PROBLEM TO SOLVE
Exactly the lines starting at the line containing "Consultant: Every structure" and ending at the line containing "Client: Is the" are to be written out from the listing below, both included.

DATA PROVIDED
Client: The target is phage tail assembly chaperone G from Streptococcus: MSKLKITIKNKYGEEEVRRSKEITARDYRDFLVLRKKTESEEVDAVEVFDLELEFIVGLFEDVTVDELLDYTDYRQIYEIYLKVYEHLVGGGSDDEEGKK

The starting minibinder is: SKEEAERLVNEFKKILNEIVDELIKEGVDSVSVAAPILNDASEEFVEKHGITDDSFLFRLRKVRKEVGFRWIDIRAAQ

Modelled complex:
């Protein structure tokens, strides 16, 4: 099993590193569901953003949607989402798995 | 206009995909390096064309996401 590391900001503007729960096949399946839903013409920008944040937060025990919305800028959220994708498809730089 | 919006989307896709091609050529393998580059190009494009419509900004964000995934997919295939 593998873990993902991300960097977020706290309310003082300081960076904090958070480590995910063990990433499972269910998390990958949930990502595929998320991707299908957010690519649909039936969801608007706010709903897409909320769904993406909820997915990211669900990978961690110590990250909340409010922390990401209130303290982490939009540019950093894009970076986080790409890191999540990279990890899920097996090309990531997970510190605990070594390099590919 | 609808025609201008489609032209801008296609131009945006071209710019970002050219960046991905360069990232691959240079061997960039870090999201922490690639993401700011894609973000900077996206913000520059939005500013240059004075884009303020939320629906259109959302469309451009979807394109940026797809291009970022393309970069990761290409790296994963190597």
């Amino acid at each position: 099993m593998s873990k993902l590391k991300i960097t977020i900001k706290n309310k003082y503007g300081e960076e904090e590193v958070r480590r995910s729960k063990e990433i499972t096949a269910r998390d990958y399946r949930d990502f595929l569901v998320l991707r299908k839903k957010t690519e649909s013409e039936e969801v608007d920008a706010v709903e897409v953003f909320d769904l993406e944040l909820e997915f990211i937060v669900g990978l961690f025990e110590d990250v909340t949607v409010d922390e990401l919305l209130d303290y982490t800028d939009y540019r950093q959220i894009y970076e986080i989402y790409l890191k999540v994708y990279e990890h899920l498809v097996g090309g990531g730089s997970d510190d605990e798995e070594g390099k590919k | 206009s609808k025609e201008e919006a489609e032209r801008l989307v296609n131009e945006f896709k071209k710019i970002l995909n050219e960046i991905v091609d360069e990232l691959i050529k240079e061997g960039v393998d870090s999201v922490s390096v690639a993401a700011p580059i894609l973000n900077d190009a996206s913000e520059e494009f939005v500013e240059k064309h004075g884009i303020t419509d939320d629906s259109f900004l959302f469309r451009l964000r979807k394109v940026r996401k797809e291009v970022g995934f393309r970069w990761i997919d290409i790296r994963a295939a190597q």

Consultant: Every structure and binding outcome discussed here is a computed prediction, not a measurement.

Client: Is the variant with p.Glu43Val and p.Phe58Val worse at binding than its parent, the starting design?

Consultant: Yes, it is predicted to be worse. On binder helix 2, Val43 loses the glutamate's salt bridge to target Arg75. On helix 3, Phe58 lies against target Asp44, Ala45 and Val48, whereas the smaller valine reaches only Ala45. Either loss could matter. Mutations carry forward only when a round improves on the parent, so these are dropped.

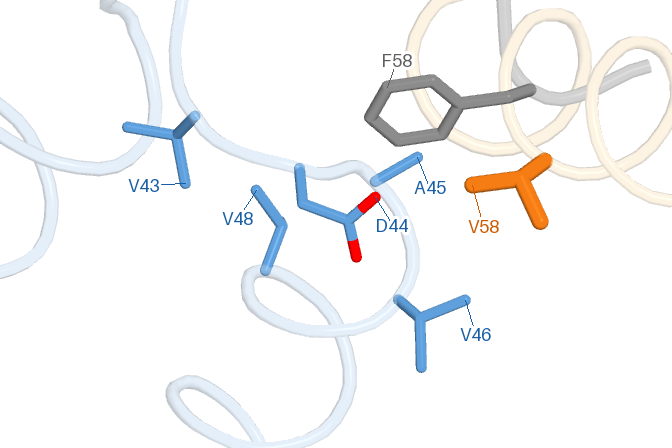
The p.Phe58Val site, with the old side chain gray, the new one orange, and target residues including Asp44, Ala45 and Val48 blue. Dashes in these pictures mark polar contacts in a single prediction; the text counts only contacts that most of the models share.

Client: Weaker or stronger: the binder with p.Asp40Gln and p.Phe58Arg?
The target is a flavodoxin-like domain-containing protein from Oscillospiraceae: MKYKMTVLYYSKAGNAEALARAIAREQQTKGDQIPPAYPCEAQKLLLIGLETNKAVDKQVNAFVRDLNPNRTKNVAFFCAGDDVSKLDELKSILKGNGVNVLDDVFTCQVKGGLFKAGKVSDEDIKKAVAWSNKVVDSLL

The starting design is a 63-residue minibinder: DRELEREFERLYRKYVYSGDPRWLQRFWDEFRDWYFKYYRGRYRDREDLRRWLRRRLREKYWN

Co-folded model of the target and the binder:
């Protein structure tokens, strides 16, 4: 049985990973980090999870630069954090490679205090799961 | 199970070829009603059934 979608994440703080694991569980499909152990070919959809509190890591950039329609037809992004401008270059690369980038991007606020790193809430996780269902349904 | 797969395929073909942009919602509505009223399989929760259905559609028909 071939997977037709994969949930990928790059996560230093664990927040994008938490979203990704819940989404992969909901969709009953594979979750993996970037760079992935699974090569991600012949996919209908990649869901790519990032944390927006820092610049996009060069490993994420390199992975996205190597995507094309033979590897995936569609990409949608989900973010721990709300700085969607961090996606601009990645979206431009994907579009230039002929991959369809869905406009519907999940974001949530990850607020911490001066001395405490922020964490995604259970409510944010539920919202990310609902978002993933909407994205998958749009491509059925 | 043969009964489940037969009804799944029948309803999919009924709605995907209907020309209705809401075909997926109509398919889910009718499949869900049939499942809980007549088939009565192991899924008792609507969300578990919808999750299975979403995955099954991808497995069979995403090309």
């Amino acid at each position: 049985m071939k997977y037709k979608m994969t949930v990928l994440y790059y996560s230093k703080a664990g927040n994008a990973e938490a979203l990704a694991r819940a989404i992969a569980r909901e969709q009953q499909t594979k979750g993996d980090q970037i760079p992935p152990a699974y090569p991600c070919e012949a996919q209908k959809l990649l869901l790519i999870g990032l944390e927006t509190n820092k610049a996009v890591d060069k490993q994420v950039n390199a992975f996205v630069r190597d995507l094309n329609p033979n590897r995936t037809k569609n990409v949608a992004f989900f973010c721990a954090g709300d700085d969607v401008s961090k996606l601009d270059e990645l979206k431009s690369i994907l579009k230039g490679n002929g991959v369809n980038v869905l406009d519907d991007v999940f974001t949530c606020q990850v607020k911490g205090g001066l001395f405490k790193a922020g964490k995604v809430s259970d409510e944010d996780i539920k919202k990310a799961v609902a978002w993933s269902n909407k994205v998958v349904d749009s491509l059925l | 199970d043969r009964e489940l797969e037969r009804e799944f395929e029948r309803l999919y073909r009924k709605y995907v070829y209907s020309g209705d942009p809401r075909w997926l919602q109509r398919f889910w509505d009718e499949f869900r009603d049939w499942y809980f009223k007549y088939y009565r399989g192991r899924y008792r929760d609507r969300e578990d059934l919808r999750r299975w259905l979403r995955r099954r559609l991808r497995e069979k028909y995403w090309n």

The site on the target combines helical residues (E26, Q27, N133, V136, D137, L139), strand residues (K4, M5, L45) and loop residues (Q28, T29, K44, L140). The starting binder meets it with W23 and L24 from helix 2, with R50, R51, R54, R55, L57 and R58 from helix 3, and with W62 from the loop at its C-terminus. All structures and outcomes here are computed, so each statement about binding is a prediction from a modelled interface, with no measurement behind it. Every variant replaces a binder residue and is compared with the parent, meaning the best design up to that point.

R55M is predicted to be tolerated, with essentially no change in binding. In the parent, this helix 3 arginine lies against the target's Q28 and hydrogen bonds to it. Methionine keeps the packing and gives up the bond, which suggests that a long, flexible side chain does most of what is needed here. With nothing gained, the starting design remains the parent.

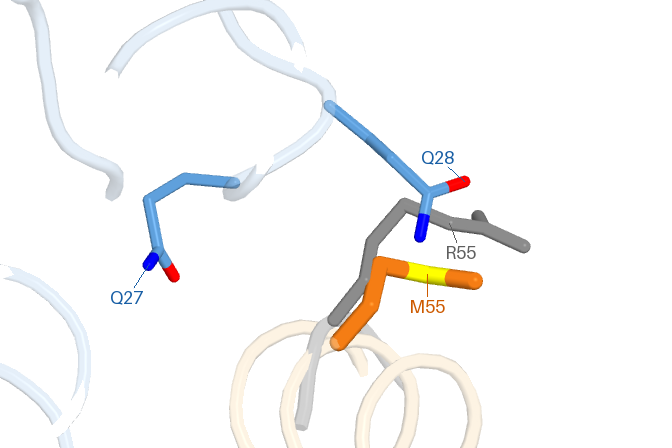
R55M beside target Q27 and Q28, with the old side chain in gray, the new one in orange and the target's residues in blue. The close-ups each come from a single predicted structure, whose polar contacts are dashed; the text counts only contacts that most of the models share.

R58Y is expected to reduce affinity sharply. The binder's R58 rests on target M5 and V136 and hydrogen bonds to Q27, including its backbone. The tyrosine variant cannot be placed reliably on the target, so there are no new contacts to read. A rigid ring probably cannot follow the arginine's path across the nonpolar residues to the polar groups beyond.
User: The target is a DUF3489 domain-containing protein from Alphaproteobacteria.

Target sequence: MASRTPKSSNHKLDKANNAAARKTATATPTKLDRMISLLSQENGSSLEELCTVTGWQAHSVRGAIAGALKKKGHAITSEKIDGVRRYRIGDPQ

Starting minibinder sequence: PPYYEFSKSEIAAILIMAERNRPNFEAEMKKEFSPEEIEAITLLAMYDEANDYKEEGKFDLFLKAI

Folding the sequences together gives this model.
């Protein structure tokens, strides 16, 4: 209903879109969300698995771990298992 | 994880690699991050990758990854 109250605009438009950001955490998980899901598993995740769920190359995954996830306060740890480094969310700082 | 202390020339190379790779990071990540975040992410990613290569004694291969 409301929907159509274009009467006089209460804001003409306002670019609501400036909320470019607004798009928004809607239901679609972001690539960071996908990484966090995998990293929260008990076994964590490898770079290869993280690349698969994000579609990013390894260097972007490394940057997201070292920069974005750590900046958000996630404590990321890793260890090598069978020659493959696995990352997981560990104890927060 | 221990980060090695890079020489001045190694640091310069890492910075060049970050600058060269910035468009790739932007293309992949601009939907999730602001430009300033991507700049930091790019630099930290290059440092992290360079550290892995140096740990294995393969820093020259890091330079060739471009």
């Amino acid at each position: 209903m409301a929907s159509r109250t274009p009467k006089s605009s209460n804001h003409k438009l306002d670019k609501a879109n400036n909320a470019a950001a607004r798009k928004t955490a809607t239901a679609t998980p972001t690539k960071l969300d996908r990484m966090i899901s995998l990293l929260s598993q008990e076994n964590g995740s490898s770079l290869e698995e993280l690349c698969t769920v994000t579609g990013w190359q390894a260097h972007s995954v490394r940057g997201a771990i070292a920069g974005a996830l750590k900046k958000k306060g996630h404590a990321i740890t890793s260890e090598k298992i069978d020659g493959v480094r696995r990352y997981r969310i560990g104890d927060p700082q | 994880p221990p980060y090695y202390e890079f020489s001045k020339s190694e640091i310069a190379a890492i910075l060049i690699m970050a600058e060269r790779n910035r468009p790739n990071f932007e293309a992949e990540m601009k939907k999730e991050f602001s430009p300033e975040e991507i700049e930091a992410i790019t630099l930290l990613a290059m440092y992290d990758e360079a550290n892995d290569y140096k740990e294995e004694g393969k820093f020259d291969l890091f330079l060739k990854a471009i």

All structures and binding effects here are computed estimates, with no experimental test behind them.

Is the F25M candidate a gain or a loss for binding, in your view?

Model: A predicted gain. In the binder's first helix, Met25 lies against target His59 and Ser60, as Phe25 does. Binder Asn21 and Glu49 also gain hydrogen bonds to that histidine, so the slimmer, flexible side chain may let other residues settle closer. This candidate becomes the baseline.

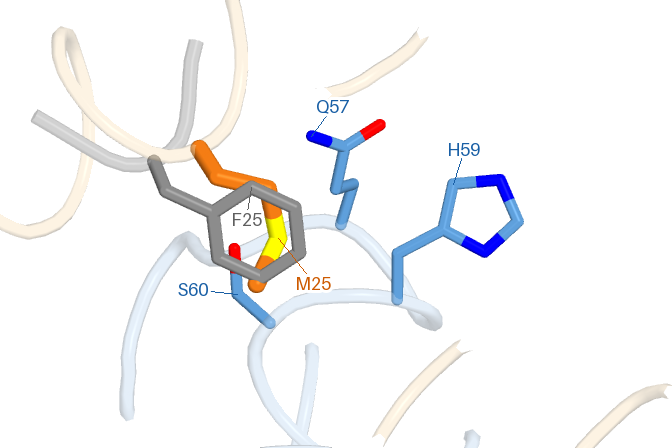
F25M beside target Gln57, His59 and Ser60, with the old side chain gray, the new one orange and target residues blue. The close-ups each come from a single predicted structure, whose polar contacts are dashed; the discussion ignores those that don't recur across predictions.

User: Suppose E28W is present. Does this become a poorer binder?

ANSWER TO THE PROBLEM
Consultant: Every structure and binding outcome discussed here is a computed prediction, not a measurement.

Client: Is the variant with p.Glu43Val and p.Phe58Val worse at binding than its parent, the starting design?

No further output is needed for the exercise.